* _WHAT IS NEEDED_: Filter the entries and keep only the lines where the string "Amino" appears.

Items from a dataset
========================

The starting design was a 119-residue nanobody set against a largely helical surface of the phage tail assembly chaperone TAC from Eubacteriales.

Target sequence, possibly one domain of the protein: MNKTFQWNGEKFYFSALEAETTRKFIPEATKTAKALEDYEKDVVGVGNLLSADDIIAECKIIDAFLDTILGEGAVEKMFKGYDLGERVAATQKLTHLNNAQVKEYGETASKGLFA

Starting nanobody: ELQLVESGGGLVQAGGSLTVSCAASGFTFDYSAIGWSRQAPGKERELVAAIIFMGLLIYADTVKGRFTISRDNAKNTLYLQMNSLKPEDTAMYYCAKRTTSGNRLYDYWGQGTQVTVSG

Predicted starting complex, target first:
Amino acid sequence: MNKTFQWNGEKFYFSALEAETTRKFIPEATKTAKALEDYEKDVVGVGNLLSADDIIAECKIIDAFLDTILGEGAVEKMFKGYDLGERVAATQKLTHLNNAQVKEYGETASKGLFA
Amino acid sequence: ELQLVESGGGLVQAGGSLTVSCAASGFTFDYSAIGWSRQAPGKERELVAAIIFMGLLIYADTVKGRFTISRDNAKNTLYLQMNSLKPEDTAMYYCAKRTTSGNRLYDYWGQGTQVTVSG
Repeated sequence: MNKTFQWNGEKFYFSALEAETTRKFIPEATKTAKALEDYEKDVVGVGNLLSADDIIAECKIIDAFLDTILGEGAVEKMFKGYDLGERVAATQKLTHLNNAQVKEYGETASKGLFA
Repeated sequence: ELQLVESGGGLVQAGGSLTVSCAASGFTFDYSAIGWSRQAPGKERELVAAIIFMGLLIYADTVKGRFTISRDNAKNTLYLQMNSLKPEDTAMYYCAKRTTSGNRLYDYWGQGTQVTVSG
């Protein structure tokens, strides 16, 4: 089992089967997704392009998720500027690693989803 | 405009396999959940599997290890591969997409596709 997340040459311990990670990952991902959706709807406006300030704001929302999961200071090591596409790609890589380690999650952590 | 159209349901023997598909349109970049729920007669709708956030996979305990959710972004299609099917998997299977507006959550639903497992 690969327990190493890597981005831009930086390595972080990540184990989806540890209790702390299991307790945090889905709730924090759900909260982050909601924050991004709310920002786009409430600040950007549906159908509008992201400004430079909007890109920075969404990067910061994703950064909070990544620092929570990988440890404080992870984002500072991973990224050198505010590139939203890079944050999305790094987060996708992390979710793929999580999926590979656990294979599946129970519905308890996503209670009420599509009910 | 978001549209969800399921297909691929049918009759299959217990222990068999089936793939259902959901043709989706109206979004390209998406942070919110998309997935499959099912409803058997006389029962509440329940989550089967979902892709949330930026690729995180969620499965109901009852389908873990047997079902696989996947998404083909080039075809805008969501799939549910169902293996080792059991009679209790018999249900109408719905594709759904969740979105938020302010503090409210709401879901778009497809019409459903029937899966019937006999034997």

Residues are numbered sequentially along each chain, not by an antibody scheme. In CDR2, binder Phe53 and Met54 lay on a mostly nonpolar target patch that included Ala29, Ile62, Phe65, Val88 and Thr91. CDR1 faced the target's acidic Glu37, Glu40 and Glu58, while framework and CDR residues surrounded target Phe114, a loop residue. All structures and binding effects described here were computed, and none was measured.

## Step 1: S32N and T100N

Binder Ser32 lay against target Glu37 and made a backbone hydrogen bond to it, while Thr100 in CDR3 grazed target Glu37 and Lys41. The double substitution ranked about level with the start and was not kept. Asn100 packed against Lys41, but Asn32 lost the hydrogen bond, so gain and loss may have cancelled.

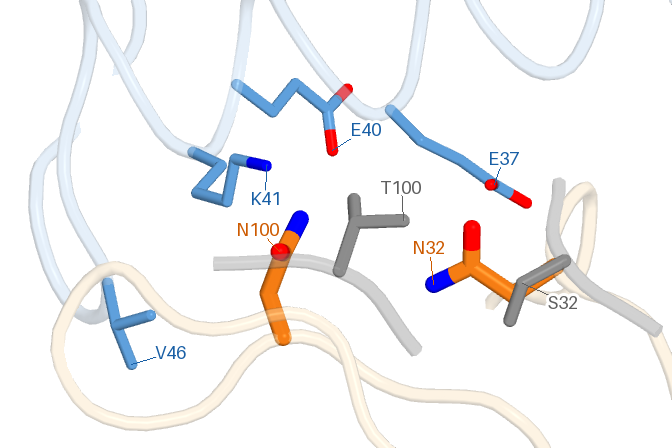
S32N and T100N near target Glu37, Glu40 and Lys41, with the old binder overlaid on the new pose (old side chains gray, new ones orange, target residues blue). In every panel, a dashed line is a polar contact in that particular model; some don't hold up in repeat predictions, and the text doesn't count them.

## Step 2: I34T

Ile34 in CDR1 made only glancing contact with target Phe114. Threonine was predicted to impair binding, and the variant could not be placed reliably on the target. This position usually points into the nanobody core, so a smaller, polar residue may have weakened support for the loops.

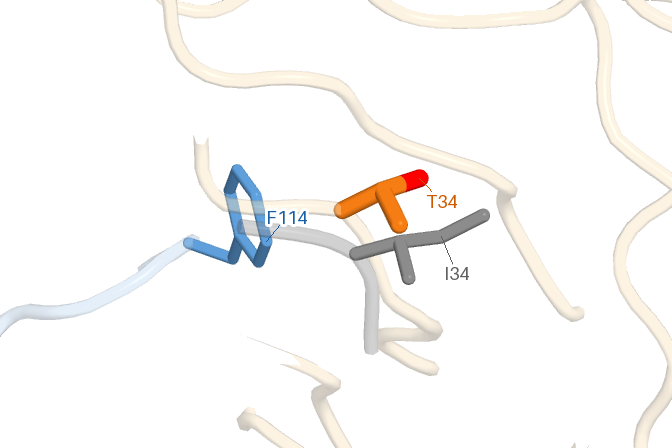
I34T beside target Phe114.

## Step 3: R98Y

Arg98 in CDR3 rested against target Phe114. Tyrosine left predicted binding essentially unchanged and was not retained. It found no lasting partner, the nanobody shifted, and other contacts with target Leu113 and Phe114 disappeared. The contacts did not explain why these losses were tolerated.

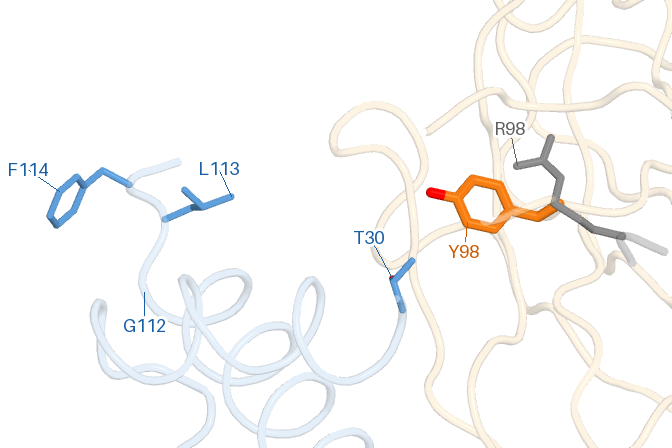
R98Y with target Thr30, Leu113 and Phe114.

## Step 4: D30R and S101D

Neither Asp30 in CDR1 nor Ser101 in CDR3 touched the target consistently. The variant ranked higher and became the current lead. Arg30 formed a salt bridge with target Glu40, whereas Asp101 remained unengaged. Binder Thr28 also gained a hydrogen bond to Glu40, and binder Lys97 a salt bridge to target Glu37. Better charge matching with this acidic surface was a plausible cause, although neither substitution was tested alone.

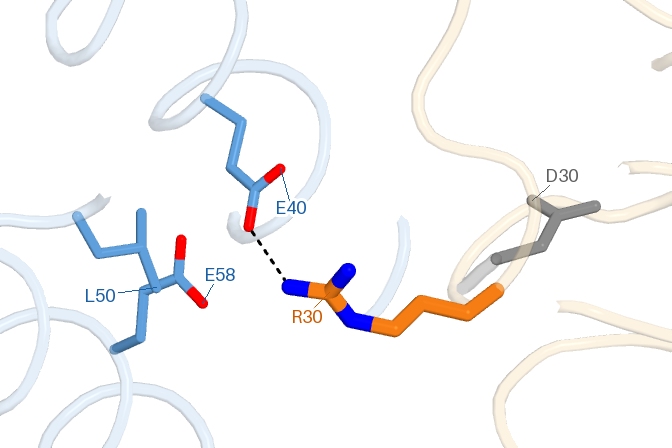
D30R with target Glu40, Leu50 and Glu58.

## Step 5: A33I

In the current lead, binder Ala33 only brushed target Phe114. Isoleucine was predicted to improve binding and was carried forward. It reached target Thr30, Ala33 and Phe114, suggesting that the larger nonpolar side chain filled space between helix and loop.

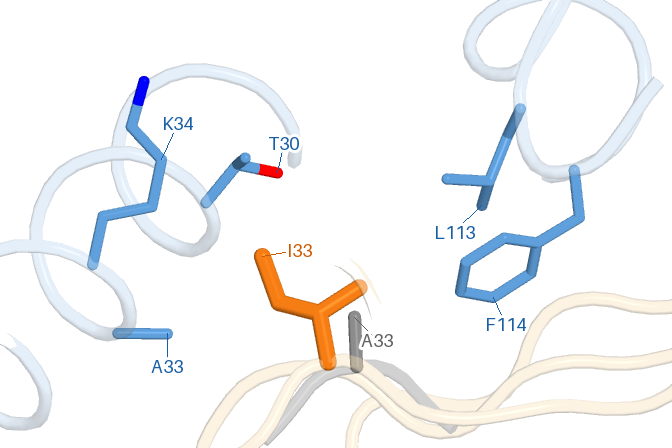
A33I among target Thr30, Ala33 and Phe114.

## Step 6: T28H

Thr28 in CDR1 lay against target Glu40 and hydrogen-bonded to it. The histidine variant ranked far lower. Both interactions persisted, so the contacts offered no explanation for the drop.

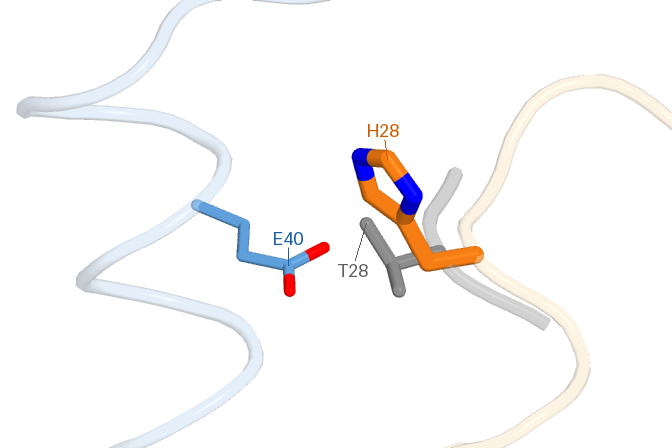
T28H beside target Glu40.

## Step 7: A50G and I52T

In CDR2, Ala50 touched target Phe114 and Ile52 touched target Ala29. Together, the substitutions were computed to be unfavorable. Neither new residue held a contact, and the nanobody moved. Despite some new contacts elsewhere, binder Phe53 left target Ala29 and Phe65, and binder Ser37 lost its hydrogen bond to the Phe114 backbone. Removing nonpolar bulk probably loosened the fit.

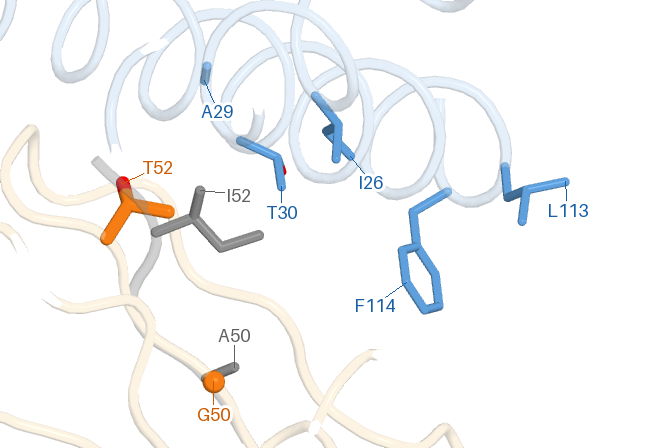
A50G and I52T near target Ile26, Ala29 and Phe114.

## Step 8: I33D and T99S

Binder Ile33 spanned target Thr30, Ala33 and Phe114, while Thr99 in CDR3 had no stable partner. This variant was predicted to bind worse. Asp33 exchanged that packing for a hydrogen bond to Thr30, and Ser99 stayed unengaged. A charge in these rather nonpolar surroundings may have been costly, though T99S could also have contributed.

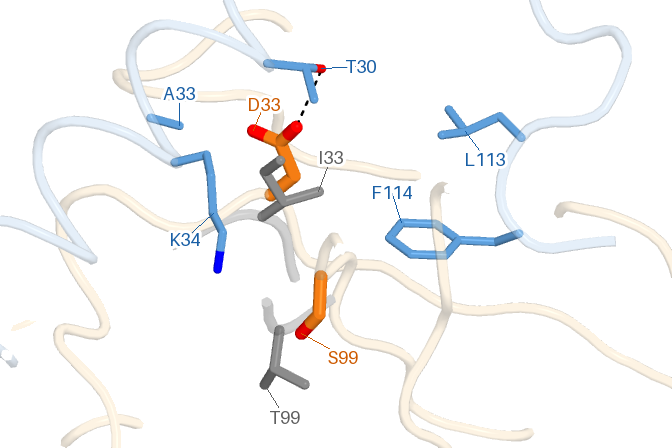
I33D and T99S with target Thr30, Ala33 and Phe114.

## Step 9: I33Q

========================

* _EXERCISE SOLUTION_:
Amino acid sequence: MNKTFQWNGEKFYFSALEAETTRKFIPEATKTAKALEDYEKDVVGVGNLLSADDIIAECKIIDAFLDTILGEGAVEKMFKGYDLGERVAATQKLTHLNNAQVKEYGETASKGLFA
Amino acid sequence: ELQLVESGGGLVQAGGSLTVSCAASGFTFDYSAIGWSRQAPGKERELVAAIIFMGLLIYADTVKGRFTISRDNAKNTLYLQMNSLKPEDTAMYYCAKRTTSGNRLYDYWGQGTQVTVSG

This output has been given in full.